At the airport on the way back to England I met a 20 year-old couple who were disappointed with their experience in the city.

“There were no clubs and nothing exciting ever happened. We’d recommend Marrakesh as a safe place for our grandparents.”

Oxford Mail:

We ended our trip on a high. The food was magical – all of it – because we found a chain of three restaurants owned by a local Moroccan with a partner in New York City.

They wanted to create haute cuisine that people who lived in Marrakesh would want to feed their guests if they were hosting a dinner party.

They succeeded in spades.

The Nomad Café in the middle of the souks offered a roof-top view of this world heritage site.

The streets lit up below were a visual feast. The music from the mosques was a taste of the passion of the place.

The full moon started to rise over a market place that was packing up when our host arrived with hooded capes for us to wear and keep the chilled night air at bay.

Then the tagines, the couscous and the exquisite lambs arrived, surrounded by dishes that were a complete surprise and delight.
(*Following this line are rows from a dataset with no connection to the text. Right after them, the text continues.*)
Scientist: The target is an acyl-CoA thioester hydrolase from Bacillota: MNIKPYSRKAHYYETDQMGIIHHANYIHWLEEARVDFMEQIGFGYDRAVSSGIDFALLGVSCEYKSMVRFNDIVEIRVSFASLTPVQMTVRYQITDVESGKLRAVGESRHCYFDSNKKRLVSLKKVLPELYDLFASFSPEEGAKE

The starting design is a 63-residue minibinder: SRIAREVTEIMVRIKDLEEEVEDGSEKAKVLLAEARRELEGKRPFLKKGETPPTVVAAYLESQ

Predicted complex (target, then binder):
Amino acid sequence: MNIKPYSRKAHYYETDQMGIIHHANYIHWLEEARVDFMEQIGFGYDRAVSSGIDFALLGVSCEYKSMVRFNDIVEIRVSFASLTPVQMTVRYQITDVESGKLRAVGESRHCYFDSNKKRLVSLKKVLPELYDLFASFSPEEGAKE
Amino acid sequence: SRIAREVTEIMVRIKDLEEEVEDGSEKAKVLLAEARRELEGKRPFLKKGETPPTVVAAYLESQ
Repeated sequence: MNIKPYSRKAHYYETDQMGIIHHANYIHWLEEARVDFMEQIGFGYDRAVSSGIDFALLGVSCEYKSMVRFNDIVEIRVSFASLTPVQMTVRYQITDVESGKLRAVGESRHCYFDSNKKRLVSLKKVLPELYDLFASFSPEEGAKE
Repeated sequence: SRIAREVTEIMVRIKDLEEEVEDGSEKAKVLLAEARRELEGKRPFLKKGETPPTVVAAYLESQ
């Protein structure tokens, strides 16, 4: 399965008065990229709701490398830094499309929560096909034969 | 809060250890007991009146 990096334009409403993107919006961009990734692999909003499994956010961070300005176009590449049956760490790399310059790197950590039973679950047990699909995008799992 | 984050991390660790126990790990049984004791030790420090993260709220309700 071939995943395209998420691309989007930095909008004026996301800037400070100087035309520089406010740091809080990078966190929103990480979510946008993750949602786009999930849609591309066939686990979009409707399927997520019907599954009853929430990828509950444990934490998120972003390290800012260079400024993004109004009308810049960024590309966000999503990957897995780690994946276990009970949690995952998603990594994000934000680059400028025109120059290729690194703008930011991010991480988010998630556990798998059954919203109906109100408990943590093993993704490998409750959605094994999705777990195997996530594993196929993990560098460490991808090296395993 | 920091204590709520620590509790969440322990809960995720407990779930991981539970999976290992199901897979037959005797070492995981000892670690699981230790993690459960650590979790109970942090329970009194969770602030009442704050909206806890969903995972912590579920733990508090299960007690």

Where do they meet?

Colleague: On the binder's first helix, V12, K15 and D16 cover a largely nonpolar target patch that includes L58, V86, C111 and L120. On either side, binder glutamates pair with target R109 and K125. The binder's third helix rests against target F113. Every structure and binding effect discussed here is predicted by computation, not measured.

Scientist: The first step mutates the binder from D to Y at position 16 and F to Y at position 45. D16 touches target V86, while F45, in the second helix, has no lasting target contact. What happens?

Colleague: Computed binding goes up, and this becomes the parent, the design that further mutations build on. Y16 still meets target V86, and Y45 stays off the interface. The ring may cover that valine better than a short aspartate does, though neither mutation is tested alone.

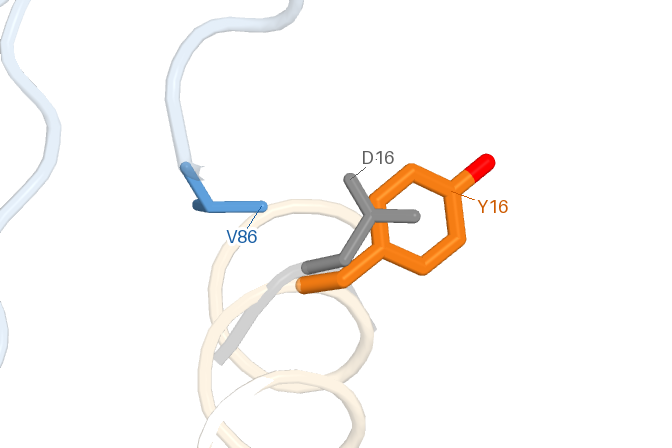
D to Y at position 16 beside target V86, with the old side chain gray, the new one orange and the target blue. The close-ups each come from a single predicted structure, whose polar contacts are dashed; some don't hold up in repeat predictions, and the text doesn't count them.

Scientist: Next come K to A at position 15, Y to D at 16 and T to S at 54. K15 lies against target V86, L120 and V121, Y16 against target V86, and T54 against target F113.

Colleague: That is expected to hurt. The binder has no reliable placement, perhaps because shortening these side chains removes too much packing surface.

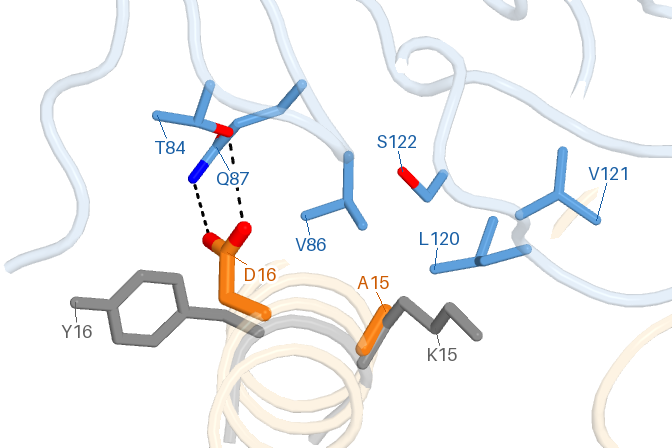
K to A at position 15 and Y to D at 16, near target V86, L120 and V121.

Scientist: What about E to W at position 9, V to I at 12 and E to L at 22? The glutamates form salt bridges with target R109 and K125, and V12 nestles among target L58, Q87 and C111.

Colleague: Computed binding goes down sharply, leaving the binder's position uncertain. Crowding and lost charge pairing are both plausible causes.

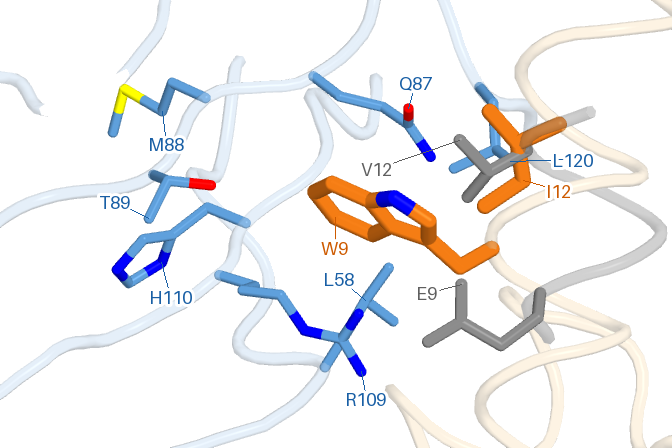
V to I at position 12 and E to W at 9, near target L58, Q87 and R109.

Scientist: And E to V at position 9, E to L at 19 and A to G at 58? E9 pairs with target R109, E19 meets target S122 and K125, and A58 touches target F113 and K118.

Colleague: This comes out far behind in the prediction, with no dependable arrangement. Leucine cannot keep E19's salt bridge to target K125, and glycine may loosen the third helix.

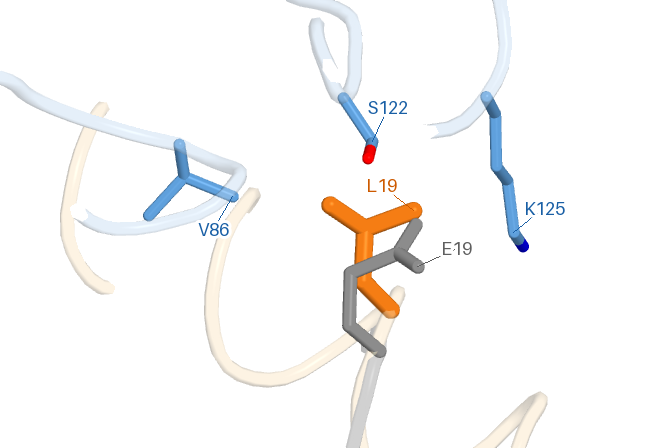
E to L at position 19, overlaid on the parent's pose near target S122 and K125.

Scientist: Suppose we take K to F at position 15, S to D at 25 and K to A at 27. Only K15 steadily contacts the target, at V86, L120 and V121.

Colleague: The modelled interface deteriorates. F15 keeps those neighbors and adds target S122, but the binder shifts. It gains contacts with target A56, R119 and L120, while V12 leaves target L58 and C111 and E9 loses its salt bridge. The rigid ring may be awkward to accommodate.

The wine was local, delicious and inexpensive.

We also dined at another of the three restaurants, Le Jardin, an old majestic house turned into a culinary castle with several fireplaces so no capes this time, but the same high standard of food.

On the last day we had lunch al fresco at the Kosibar overlooking the original Badii Palace which took 25 years to build but is now a ruin, where storks fly in to land on the high six feet wide mud walls and build their huge nests. Feral cats prowl around the perimeter waiting for a chance to pounce The experience was like having a feast in a box at Covent Garden Opera House and watching this dance of death on the edge where nobody falls off and they just manage to keep it all together.

The whole visit was unmissable, irreverent and unrivalled.